7 Physics of enzyme substrate interactions When an enzyme binds its substrate, it forms an enzyme-substrate complex. This complex lowers the activation energy of the reaction and promotes its rapid progression by providing certain ions or chemical groups that actually form covalent bonds with molecules as a necessary step of the reaction process. Enzymes also promote chemical reactions by bringing substrates together in an optimal orientation, lining up the atoms and bonds of one molecule with the atoms and bonds of the other molecule. This can contort the substrate molecules and facilitate bond-breaking. The active site of an enzyme also creates an ideal environment, such as a slightly acidic or non-polar environment, for the reaction to occur. The enzyme will always return to its original state at the completion of the reaction. One of the important properties of enzymes is that they remain ultimately unchanged by the reactions they catalyze. After an enzyme is done catalyzing a reaction, it releases its products.

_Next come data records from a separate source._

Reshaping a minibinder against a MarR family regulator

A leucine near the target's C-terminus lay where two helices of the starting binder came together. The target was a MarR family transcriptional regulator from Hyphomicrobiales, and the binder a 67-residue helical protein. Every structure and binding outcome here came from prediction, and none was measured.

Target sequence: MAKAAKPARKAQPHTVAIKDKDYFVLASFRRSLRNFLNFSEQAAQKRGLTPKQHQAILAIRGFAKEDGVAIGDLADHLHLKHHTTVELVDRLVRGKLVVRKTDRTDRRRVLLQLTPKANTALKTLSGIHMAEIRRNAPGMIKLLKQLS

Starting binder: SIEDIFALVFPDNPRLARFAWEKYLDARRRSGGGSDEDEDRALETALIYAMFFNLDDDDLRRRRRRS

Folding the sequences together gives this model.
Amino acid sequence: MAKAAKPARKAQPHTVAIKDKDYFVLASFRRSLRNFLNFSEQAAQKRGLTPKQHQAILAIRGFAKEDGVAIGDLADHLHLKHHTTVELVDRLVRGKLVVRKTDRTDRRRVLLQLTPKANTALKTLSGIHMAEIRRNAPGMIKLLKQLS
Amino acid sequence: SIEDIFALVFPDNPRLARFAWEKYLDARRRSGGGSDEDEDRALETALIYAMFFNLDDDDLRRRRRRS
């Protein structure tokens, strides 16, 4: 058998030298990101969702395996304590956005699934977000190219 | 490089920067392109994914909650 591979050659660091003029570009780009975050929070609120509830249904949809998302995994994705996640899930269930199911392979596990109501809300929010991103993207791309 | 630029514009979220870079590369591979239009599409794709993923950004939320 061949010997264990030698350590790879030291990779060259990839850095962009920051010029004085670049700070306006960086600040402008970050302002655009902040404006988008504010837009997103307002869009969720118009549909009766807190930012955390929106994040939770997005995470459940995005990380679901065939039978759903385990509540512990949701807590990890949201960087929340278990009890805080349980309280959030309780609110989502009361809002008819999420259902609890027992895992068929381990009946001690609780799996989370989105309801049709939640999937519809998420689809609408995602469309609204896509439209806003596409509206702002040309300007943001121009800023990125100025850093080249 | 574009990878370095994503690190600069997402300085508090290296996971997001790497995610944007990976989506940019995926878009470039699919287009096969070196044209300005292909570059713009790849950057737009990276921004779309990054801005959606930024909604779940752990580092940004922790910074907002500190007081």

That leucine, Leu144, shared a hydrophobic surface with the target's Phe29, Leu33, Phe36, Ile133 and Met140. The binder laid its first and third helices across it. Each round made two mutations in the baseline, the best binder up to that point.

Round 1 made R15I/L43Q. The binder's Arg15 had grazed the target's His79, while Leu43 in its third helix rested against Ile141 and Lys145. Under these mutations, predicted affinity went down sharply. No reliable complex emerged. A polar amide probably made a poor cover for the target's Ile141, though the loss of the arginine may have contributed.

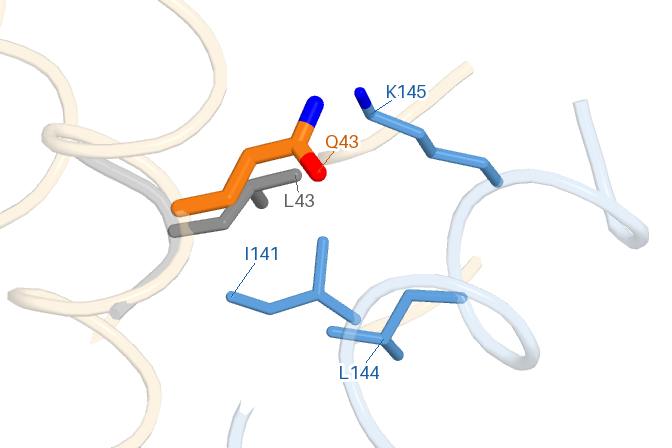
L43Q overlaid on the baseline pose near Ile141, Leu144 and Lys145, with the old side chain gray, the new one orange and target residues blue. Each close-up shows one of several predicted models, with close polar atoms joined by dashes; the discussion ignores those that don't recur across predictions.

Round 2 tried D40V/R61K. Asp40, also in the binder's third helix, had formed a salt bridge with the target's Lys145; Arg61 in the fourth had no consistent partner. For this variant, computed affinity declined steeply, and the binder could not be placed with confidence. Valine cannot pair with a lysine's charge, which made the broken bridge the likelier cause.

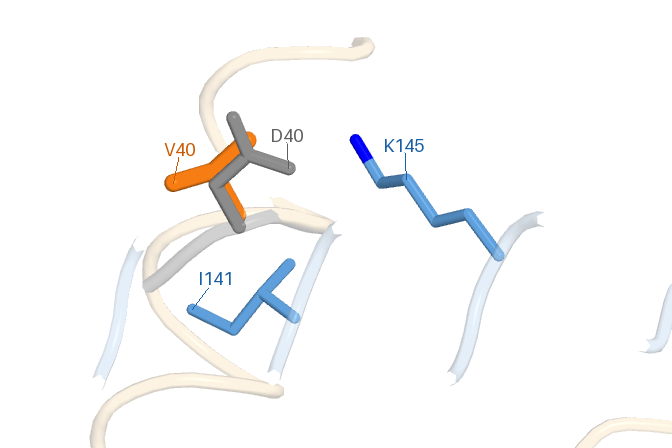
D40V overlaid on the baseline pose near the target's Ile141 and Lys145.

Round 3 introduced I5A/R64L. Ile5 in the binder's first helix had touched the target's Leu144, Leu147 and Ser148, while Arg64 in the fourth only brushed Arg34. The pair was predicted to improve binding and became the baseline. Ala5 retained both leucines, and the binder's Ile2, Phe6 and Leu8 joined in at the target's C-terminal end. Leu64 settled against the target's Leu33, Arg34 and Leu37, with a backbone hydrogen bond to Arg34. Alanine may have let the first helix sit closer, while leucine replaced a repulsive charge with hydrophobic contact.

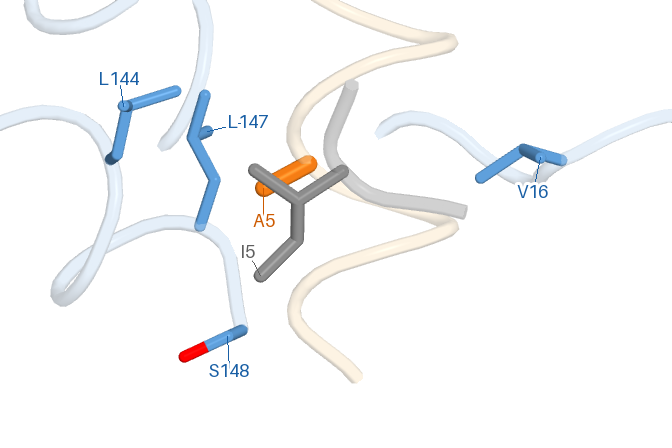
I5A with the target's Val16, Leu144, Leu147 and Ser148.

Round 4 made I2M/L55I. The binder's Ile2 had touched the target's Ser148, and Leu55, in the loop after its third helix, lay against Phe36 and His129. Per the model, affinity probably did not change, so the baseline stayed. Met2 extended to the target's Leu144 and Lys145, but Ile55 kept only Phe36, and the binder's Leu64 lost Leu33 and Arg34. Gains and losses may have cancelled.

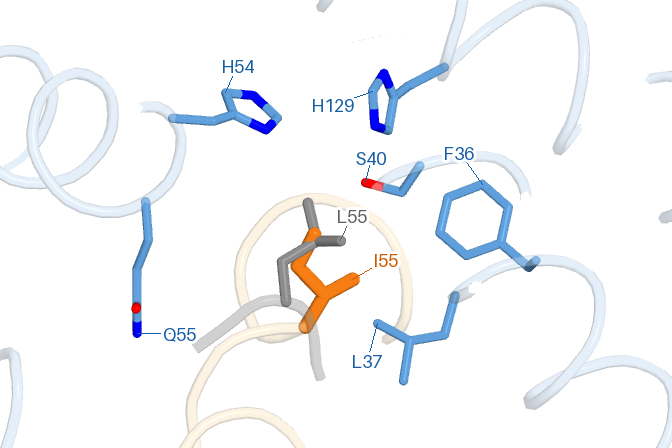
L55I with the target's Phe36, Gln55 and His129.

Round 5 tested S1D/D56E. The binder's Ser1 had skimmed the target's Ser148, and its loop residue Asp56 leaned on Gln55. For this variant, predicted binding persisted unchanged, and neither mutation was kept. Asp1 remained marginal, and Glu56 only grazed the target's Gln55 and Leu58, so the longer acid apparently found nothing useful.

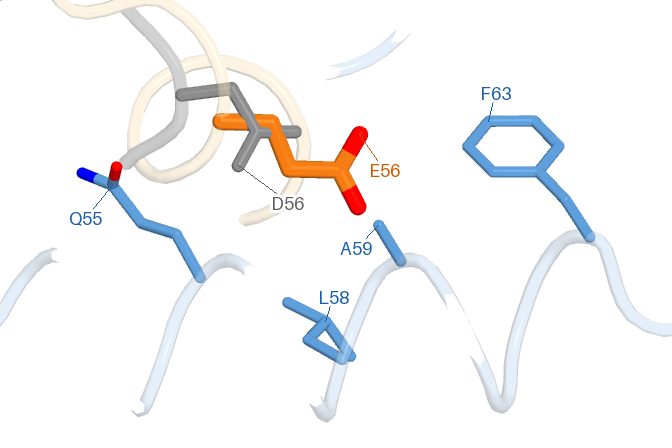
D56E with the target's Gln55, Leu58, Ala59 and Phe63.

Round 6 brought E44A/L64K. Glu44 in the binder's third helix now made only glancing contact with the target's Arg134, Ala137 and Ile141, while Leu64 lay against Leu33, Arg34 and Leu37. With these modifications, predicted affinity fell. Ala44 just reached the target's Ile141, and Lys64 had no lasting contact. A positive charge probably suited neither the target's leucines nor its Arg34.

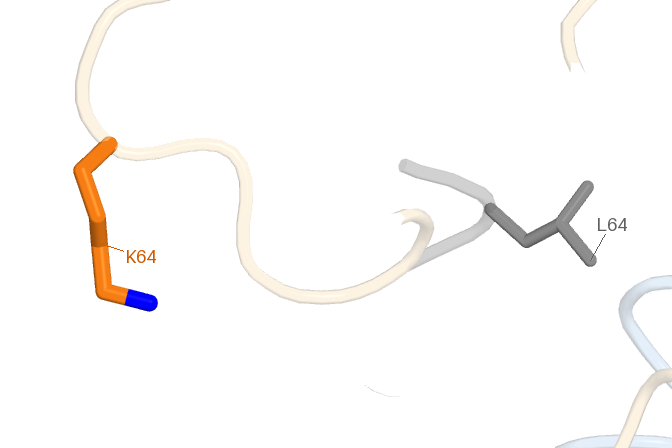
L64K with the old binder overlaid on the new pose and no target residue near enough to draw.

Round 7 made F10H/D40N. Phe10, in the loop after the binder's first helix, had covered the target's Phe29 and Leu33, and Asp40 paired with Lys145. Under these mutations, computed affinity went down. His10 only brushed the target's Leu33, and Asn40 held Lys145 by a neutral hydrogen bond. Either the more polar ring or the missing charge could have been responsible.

8 Electronic conformational interactions The electronic conformational interactions must be considered as the basic mechanisms of enzymatic activity. We have to distinguish between the oxidative-reductive enzymes which serve directly for the electron transfer (cytochromes, etc), and enzymes, acting as catalysts of chemical transformation of some substrates, i.e. the transfer of atoms. In the first case direct electron transfer occurs, changing for example, the charge of the iron atom of the heme group. In the second case the electron transfer does not occur but as the substrate molecule bound at the active site of enzyme produces a perturbing action at the atoms of this site, changes of their electronic states occur. It is actually a perturbation because the substrate is bound by weak interactions. As the same weak interactions are responsible for the potential surfaces of internal rotations, the change of interactions during the formation of the enzyme substrate complex (ESC) produces a change of conformation of the enzyme or of the substrate or of both of them.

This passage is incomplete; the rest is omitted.